Transcript of the audio:
This is Paul von Zielbauer from Aging with Strength with a quick audio addendum, on this Thanksgiving eve, to my post yesterday on intermittent fasting, which I have found, through personal experience and by talking with many people who practice it in midlife and beyond, to have myriad benefits to daily well being. But not everyone thinks so, and some experts are on record saying intermittent fasting, or I.F. for short, works for losing some flab weight but not much else. One of my readers pointed out a recent WSJ article with almost that exact headline.
So, where do I, a journalist who’s not a nutritionist, not a doctor, not a clinician of any kind, get off cautiously recommending I.F. to people in their 50s and up? And also, how the hell does anyone, including yours truly, really know if I.F., as some research that I linked to in my article yesterday indicates, helps slow the pace of biological aging, or reduces the risk of Alzheimer’s, or makes muscle tissue stronger even if it reduces its mass in the process? (These are all findings indicated in research I linked to in the post yesterday, among others.)

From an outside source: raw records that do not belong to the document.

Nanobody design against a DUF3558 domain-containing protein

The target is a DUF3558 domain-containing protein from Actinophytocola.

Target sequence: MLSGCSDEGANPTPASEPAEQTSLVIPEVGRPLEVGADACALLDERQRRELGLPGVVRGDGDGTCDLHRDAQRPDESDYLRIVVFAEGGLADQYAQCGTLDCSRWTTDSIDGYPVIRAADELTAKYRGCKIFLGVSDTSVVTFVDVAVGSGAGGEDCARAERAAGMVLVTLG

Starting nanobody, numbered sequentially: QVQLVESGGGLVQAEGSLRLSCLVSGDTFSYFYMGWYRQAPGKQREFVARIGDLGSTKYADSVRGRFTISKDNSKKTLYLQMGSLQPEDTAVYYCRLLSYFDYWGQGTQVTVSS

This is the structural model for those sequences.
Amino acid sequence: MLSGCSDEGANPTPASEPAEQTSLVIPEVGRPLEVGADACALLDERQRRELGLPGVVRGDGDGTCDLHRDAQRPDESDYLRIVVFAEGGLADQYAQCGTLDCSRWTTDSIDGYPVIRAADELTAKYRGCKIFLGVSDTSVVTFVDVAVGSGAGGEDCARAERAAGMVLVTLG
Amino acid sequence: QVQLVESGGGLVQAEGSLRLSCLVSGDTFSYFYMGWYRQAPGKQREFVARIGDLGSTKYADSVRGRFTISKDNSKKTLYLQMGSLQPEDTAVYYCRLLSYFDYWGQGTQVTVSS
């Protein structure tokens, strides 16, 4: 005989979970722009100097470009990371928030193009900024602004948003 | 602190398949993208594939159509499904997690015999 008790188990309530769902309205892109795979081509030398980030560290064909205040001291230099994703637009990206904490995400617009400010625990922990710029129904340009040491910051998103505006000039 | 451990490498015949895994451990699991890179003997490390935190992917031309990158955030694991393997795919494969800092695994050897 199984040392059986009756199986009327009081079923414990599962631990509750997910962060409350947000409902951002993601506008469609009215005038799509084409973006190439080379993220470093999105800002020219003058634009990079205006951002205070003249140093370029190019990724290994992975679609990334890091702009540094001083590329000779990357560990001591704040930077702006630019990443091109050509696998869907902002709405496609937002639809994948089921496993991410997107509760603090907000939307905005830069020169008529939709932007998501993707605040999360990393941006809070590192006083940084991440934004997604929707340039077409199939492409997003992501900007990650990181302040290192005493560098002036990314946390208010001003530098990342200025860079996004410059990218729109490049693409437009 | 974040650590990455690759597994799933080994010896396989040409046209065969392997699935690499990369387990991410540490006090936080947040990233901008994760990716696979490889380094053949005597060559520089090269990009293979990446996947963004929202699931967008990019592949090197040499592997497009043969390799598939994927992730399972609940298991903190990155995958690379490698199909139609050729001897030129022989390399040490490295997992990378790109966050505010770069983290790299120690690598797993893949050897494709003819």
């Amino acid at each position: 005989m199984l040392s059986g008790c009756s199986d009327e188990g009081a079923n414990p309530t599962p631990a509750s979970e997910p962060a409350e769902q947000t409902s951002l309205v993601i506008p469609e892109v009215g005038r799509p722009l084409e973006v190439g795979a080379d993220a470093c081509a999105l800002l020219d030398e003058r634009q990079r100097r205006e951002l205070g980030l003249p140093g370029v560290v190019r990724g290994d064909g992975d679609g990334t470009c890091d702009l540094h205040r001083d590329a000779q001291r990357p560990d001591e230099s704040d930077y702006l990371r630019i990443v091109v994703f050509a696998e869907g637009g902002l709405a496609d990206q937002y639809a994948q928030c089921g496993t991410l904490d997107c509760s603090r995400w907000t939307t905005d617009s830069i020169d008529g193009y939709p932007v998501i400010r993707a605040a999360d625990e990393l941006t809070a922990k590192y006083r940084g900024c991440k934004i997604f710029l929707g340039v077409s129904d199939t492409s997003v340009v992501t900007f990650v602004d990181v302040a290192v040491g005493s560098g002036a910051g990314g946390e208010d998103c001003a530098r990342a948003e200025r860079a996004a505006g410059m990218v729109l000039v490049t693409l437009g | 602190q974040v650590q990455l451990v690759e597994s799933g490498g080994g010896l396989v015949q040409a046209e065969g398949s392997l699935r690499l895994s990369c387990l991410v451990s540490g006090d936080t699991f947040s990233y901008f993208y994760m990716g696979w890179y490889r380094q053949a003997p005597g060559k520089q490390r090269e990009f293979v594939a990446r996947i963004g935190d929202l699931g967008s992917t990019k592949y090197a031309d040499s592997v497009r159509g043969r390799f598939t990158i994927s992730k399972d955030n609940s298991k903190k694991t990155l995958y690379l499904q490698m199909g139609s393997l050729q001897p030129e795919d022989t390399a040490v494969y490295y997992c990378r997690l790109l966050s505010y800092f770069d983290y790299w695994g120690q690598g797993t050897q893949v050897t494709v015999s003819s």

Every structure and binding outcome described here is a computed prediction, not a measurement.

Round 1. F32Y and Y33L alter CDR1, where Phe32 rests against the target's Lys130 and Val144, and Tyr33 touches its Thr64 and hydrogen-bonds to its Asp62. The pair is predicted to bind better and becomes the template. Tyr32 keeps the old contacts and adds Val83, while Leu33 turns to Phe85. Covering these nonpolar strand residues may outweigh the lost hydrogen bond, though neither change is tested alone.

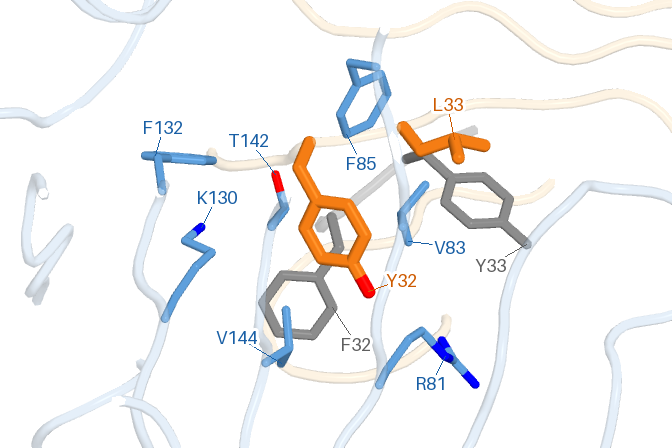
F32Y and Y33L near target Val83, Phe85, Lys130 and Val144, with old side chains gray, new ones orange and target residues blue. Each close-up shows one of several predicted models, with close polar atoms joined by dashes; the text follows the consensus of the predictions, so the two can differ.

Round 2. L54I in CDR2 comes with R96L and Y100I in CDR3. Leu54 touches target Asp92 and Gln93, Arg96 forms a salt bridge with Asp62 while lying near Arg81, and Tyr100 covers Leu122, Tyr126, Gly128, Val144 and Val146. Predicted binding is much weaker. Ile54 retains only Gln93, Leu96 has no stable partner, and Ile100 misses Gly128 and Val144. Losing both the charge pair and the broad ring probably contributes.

Well, the answer is that I don’t really know — and neither do any of the “health and wellness” YouTube carnival barkers on the scale of Andrew Huberman and charlatans like him who profess categorical certainty about the efficacy of fasting and other experiments with nutrition, strength, eating and food. But I’ve talked to enough thoughtful people who practice I.F., about what they believe it does for them, and I’ve read the abstracts of enough credible research that isn’t bogged down by obvious conflicts of interest among the researchers, to believe that intermittent fasting done right can help wean us off the industrialized, ultra-processed food conveyor belt that so many Americans are on, or are susceptible to being on, because with every other daily stressor, it’s easier to just keep eating habitually, which for many of us includes snacking after dinner.

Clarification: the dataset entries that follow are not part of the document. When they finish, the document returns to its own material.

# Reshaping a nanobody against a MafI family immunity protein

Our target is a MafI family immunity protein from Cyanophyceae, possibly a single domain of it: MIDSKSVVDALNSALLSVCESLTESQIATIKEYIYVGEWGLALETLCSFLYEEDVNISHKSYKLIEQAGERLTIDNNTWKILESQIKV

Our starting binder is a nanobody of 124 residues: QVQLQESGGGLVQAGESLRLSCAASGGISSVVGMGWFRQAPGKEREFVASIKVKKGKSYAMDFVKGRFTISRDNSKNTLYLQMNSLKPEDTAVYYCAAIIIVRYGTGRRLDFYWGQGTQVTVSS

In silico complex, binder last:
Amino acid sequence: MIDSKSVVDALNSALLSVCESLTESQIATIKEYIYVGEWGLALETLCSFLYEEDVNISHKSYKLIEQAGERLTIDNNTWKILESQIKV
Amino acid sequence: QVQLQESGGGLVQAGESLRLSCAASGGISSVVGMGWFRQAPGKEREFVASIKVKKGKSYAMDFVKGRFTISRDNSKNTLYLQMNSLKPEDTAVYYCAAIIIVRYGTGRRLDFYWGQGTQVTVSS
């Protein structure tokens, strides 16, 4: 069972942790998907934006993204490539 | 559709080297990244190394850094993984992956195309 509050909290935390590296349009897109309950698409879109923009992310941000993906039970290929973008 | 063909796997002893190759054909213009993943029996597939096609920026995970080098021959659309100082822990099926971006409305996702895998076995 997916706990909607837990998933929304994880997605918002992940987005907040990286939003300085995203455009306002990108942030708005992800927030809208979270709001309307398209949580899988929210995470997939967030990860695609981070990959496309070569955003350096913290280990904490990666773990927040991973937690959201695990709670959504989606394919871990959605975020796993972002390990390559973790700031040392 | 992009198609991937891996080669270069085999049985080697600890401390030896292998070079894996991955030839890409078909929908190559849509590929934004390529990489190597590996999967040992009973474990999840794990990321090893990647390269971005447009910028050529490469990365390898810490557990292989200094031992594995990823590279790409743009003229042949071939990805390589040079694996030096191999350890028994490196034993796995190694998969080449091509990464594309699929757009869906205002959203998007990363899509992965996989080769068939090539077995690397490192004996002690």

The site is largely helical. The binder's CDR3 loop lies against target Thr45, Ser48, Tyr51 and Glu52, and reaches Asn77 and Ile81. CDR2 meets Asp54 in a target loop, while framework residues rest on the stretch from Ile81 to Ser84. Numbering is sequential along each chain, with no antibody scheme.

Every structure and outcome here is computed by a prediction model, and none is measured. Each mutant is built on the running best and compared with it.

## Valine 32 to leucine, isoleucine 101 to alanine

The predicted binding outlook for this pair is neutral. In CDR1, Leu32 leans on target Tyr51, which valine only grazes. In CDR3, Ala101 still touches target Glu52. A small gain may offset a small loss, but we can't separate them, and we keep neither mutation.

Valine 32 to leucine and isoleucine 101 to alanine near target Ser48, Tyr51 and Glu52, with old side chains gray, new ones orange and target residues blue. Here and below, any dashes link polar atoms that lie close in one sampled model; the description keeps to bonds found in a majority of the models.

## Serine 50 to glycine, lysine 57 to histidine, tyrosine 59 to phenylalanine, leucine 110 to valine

Of course, I realize the irony of saying this the day before we stuff our pie holes with way too much food for Thanksgiving. Good luck with that, by the way.
But if there’s one single thing that I.F. has given me, in my own experience fasting from 7pm to 10am almost every day, it’s the ability to not eat after dinner. And that alone creates knock-on benefits — for better sleep, better digestion, a less maniacal need for caffeine, a more durable daytime energy and ability to focus and the ability to simply remain food disciplined — that are lot harder to achieve, in my opinion, without intermittent fasting.

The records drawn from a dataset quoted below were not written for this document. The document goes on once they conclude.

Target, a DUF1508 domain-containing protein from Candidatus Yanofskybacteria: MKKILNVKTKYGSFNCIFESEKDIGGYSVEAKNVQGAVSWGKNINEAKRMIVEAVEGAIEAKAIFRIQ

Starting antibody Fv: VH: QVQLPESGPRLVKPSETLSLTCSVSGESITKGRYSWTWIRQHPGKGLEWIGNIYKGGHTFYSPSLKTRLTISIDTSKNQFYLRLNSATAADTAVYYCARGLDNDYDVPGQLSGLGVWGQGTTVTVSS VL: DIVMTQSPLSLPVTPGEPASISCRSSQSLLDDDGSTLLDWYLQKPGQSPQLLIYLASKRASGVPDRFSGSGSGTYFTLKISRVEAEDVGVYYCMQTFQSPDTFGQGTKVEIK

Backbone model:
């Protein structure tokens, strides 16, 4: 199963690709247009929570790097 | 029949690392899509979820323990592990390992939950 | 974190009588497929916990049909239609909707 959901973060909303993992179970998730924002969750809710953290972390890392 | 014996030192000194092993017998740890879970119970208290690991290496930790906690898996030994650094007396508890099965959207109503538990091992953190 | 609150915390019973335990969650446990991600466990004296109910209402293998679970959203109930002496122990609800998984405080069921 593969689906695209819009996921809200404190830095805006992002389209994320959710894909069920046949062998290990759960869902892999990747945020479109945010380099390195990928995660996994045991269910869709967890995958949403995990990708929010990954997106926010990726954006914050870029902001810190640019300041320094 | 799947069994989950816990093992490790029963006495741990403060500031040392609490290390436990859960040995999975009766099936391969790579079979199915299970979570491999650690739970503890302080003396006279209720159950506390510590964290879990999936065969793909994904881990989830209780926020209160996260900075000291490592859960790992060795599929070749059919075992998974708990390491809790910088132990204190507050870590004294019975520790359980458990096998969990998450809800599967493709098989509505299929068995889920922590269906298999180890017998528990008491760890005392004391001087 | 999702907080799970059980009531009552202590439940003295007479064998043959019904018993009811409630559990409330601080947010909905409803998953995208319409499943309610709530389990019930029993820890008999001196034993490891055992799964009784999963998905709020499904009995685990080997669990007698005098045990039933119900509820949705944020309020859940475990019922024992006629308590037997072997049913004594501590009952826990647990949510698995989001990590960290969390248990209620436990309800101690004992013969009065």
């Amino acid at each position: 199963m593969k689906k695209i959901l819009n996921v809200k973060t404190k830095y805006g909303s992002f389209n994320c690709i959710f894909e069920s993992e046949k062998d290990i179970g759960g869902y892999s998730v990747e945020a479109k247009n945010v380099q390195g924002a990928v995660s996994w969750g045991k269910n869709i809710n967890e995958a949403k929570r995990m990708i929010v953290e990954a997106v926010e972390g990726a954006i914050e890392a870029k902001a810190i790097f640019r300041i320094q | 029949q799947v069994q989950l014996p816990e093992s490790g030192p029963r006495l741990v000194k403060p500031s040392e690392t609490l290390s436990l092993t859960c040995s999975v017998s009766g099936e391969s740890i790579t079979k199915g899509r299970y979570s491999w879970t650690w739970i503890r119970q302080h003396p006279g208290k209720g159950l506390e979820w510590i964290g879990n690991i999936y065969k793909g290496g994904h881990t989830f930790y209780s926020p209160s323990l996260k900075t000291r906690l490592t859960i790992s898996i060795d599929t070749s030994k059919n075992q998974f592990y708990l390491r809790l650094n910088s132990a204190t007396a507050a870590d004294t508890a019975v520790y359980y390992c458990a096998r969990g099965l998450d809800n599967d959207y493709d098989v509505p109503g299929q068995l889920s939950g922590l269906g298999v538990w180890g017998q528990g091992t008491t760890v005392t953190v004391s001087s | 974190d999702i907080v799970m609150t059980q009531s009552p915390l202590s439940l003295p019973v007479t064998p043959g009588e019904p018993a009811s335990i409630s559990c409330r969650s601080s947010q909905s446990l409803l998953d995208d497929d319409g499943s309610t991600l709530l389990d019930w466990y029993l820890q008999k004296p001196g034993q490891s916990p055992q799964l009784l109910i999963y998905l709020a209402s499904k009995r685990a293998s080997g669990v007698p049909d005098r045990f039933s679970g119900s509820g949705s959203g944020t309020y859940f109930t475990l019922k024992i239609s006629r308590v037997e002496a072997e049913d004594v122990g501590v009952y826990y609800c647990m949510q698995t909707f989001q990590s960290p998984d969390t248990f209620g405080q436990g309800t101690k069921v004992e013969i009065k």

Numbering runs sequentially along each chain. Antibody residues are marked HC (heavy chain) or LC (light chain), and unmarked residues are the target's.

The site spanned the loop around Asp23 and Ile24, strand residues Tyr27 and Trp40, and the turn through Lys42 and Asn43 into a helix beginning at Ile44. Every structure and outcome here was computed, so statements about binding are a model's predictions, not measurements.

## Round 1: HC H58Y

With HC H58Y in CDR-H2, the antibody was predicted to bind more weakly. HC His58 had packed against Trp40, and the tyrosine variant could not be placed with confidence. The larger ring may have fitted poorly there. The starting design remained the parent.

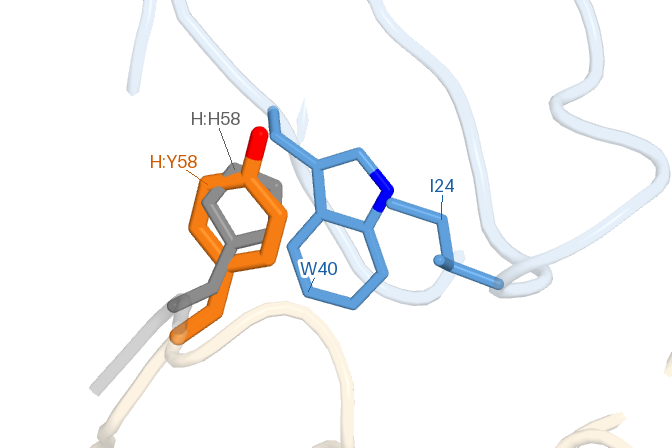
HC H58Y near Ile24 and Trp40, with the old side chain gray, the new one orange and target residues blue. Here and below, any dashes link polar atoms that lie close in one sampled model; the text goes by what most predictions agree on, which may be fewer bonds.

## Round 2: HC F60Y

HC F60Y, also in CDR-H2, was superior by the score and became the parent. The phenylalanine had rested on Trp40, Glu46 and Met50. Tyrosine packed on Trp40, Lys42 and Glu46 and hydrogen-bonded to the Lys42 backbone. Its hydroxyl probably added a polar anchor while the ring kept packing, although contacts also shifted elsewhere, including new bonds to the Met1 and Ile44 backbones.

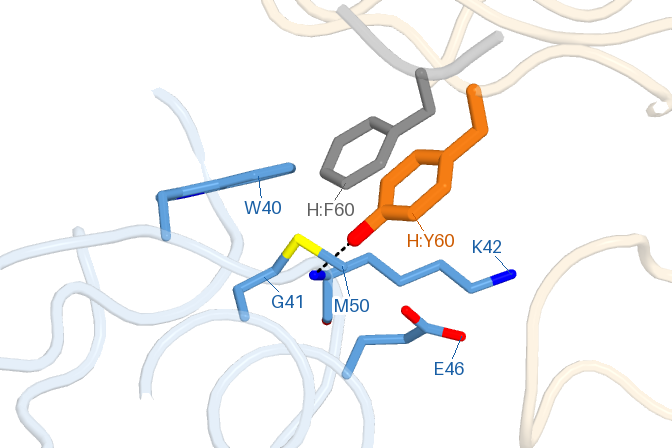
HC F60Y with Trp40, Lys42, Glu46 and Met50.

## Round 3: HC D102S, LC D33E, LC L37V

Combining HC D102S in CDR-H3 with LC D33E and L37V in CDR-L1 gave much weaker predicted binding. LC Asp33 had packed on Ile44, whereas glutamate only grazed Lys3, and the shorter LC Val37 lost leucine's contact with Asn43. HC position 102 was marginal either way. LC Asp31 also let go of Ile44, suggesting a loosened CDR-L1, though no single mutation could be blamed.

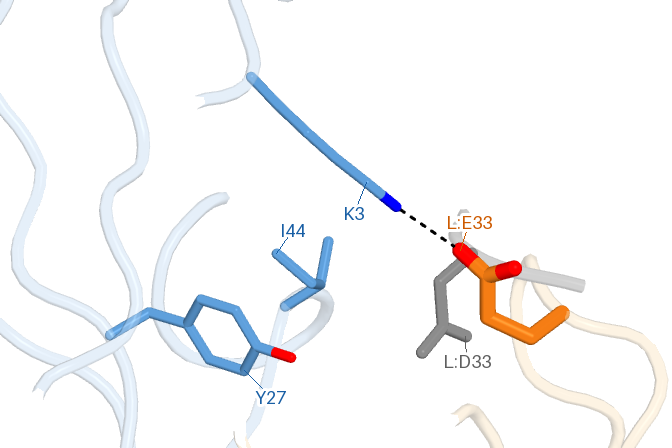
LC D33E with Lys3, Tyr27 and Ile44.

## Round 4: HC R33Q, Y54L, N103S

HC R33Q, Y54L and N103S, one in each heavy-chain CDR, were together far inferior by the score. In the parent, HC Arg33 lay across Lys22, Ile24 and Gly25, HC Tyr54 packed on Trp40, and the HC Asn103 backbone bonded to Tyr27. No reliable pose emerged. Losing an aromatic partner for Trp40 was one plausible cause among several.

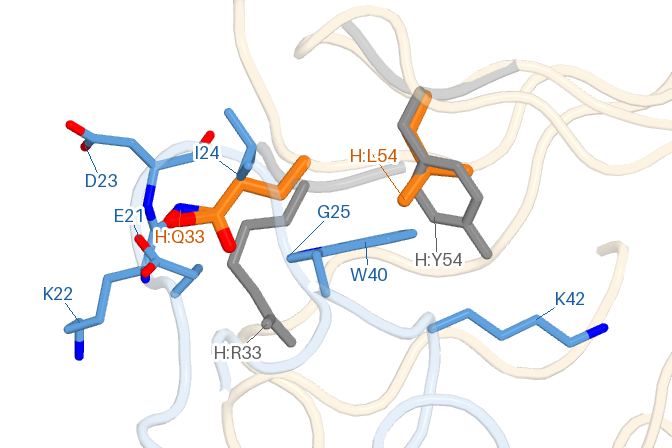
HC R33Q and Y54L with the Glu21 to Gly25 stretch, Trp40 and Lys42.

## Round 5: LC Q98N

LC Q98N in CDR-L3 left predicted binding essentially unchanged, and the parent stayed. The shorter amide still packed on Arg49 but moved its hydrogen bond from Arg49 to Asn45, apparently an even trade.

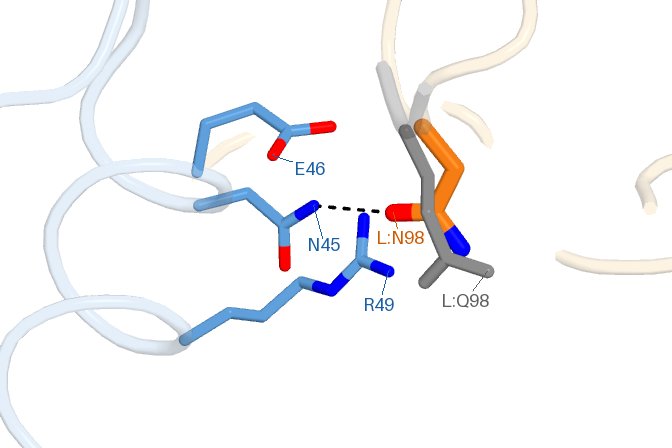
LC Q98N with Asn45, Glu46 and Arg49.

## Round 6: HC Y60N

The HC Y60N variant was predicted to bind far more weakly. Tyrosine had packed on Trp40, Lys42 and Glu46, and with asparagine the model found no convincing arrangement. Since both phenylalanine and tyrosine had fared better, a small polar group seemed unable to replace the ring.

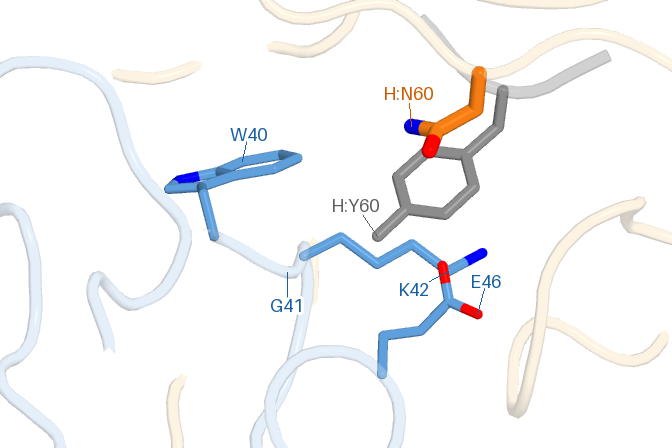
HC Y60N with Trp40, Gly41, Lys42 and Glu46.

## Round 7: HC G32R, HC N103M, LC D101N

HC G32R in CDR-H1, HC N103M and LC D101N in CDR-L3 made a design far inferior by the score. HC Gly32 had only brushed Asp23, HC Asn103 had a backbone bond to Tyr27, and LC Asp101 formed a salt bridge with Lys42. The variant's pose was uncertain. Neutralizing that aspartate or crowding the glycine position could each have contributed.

Are there longitudinal studies proving I.F. helps slow your rate of biological aging? No. Is there research on more than a couple thousand people from diverse ethnic, gender and socio-economic backgrounds that are dispositive about I.F. lowering your chances of getting cancer or dementia or Type 2 diabetes? No.
But when it comes to intermittent fasting, I’m encouraged by how it more closely resembles how humans evolved to nourish themselves and endure periods of involuntary fast. Physiologically, it feels natural to stop eating after dinner (once you get used to not eating after dinner, which takes some discipline.) At a genetic level amost, it just feels right to not wake up and immediately eat, then sit for three hours at a desk and then eat again, and continue the pattern of eating and “sedentarianism.”
I’ll continue investigating the research on I.F., and if you have thoughts or questions, please put them into a comment on the Aging with Strength substack. Until then, Happy Thanksgiving and thanks for listening.